Keep ripening watermelon from direct contact with soil to prevent rot and protect fruit from pests and rodents. When fruit is about the size of a softball, place it on a bed of straw or cardboard. Setting fruit on a light-reflecting surface, such as aluminum foil, will concentrate heat and speed up ripening. If large critters, such as groundhogs, discover your melons, protect ripening fruits by covering them with laundry baskets weighted down with a few bricks. Some gardeners like to switch fertilizer during the course of the growing season. To do this, use a fertilizer with more nitrogen than phosphorus and potassium during the period between planting and when the first flowers open. Once flowering begins, use a fertilizer with less nitrogen and more phosphorus and potassium, such as African violet food or liquid seaweed.
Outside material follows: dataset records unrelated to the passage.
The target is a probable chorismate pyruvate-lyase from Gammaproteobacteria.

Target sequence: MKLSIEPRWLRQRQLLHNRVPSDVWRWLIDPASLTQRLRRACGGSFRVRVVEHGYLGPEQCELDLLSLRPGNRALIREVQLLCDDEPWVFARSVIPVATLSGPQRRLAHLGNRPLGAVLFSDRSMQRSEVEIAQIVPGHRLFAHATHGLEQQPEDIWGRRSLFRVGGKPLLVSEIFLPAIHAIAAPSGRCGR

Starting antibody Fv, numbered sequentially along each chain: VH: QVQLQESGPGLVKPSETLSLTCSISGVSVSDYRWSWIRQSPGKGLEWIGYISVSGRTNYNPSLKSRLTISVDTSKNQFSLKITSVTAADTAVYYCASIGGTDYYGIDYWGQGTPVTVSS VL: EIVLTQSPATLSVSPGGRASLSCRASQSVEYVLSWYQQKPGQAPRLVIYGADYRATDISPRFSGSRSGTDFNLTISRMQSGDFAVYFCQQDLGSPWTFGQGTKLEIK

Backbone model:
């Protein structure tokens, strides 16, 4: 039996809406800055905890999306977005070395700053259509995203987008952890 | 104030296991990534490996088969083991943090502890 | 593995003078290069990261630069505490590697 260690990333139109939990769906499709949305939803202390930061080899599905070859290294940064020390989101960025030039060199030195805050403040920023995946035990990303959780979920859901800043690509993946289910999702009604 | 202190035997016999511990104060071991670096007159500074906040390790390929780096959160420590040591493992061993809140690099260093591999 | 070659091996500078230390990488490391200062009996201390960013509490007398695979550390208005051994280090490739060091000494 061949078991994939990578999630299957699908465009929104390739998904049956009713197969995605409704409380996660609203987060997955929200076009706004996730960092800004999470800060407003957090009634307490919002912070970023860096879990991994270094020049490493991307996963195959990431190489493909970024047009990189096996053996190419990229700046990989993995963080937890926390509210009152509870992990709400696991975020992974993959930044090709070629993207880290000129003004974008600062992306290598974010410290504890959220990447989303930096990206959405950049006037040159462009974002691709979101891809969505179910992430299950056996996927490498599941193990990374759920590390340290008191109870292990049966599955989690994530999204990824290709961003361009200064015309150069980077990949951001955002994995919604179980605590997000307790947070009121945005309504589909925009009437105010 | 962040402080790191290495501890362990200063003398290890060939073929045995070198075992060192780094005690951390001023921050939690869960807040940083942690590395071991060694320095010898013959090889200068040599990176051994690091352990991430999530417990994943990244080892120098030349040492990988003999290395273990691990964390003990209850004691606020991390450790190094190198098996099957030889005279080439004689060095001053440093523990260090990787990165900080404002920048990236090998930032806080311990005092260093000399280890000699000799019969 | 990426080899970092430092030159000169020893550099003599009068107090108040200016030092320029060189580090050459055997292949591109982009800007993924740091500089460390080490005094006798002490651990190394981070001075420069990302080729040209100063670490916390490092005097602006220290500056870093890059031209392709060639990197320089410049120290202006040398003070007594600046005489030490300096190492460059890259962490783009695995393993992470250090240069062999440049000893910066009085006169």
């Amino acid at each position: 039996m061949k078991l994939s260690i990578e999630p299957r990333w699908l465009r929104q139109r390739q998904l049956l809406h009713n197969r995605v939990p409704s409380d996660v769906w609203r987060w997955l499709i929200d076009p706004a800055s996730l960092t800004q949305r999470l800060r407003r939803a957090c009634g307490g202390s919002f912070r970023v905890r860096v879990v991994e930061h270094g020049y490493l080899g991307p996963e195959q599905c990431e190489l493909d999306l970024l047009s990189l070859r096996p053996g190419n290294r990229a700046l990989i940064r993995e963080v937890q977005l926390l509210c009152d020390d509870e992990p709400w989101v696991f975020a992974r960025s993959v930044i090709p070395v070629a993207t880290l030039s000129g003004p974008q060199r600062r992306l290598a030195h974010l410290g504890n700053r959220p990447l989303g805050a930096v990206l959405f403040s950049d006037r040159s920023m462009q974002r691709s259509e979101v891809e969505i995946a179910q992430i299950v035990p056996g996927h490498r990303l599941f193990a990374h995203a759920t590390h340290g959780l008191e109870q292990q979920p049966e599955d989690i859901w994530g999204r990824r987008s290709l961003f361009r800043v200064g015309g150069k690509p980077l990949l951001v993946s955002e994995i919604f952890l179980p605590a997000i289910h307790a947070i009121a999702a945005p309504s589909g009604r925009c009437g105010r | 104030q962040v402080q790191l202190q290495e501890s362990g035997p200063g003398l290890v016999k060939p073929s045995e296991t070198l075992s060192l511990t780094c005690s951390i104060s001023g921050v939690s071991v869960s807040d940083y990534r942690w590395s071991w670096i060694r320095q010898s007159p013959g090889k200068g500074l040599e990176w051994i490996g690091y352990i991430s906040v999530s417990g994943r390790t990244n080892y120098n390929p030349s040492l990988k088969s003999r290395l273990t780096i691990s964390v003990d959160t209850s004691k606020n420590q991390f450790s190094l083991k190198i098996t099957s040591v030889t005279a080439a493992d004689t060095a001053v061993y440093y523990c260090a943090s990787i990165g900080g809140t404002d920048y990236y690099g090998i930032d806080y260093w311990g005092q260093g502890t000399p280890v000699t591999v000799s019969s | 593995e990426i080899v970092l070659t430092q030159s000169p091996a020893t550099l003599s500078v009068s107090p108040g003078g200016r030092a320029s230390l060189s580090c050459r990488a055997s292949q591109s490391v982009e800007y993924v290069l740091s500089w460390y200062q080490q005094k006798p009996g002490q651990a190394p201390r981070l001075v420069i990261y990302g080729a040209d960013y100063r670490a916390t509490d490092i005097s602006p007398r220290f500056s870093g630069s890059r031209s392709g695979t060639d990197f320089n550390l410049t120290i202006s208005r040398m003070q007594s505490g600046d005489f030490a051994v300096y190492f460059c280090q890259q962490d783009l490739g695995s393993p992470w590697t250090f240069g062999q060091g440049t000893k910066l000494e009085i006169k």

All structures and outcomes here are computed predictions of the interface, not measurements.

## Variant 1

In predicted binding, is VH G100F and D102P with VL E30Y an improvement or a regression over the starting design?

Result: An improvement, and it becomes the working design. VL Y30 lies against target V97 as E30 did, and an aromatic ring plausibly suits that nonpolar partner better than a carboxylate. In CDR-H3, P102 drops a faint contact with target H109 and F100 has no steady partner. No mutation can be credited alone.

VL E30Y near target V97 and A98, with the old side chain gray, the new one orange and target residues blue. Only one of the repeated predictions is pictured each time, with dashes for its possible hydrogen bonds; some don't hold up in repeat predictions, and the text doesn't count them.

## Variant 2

Some believe that pinching off a vine’s growing shoots as watermelons start to ripen will cause the plant to divert all its energies to fruit ripening. Recent research has shown this to be false. It’s a vine’s leaves that produce the sugars that sweeten fruit, so anything that reduces the total number of leaves available for sugar production actually lessens the sweetness of the melon.
In colder regions, remove any blossoms that start to develop within 50 days of your area’s first average frost date. This will help ensure that remaining, larger fruits will ripen before frost. Give watermelon vines plenty of room to roam. Crimson Sweet is long-time favorite for its sweet and juicy crimson flesh. Wheat straw is an effective, inexpensive way to keep growing melons from coming in contact with the soil.